Data records

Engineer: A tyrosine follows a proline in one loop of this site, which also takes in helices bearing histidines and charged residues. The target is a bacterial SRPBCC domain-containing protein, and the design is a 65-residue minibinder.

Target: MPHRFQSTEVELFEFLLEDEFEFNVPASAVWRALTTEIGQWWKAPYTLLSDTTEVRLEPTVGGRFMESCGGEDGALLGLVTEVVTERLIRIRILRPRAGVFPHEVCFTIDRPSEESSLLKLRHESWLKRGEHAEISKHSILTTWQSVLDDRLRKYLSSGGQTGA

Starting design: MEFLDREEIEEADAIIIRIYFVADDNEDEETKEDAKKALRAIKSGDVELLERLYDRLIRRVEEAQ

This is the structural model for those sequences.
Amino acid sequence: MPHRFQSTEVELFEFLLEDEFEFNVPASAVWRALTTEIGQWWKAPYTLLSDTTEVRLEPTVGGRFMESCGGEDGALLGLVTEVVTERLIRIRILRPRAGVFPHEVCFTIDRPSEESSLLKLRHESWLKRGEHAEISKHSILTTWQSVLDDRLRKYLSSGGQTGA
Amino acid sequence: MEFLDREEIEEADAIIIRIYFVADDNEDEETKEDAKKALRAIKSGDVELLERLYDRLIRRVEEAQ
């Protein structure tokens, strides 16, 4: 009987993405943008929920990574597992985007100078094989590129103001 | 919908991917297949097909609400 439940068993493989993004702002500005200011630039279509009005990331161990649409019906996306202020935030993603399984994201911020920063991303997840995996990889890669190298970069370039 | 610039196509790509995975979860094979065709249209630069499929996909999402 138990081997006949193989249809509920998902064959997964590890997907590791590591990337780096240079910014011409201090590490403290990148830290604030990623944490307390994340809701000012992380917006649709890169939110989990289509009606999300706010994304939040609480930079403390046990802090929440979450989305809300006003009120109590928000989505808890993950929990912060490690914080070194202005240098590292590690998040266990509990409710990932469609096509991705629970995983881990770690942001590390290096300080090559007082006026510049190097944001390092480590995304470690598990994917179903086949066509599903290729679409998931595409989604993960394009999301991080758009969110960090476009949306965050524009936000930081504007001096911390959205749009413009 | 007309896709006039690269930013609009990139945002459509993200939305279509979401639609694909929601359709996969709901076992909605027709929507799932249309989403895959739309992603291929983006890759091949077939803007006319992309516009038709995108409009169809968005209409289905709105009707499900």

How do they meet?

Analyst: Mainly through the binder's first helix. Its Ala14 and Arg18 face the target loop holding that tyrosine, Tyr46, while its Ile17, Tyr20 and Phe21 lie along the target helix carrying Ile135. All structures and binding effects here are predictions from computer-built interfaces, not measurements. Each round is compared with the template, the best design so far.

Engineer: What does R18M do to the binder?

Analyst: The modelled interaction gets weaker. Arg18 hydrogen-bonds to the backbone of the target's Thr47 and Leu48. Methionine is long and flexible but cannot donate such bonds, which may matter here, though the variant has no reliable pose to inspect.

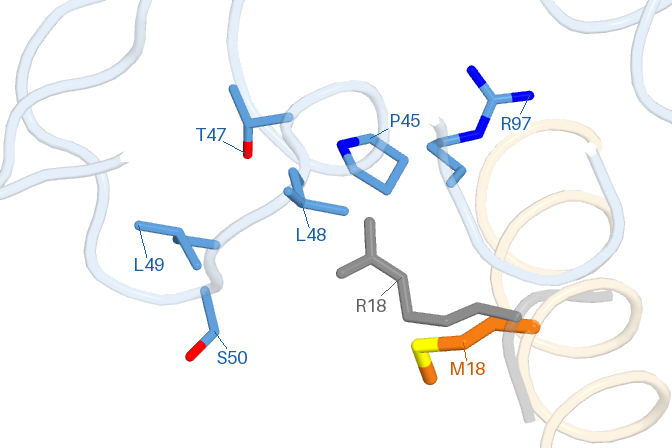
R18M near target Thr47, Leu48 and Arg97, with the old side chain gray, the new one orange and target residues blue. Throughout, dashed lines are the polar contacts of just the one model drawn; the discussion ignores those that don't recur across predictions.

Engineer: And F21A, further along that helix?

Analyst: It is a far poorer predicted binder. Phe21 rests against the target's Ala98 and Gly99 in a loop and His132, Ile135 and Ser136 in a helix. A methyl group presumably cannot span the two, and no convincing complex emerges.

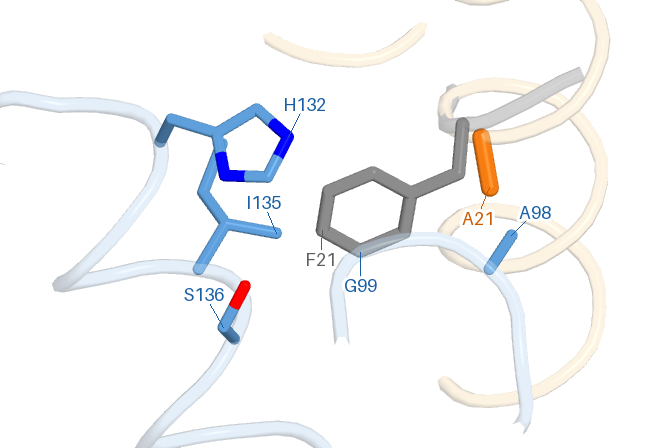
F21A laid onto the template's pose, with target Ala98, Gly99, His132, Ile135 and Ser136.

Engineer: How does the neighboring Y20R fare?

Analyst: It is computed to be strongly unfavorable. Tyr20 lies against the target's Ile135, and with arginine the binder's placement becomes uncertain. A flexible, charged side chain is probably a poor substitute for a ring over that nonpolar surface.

- _PROBLEM STATEMENT_:
Your answer must be one number: how many lines of the data contain "MPHRFQSTEVELFEFLLEDEFEFNVPASAVWRALTTEIGQWWKAPYTLLSDTTEVRLEPTVGGRFMESCGGEDGALLGLVTEVVTERLIRIRILRPRAGVFPHEVCFTIDRPSEESSLLKLRHESWLKRGEHAEISKHSILTTWQSVLDDRLRKYLSSGGQTGA".

- _RESULT OF THIS TASK_:
2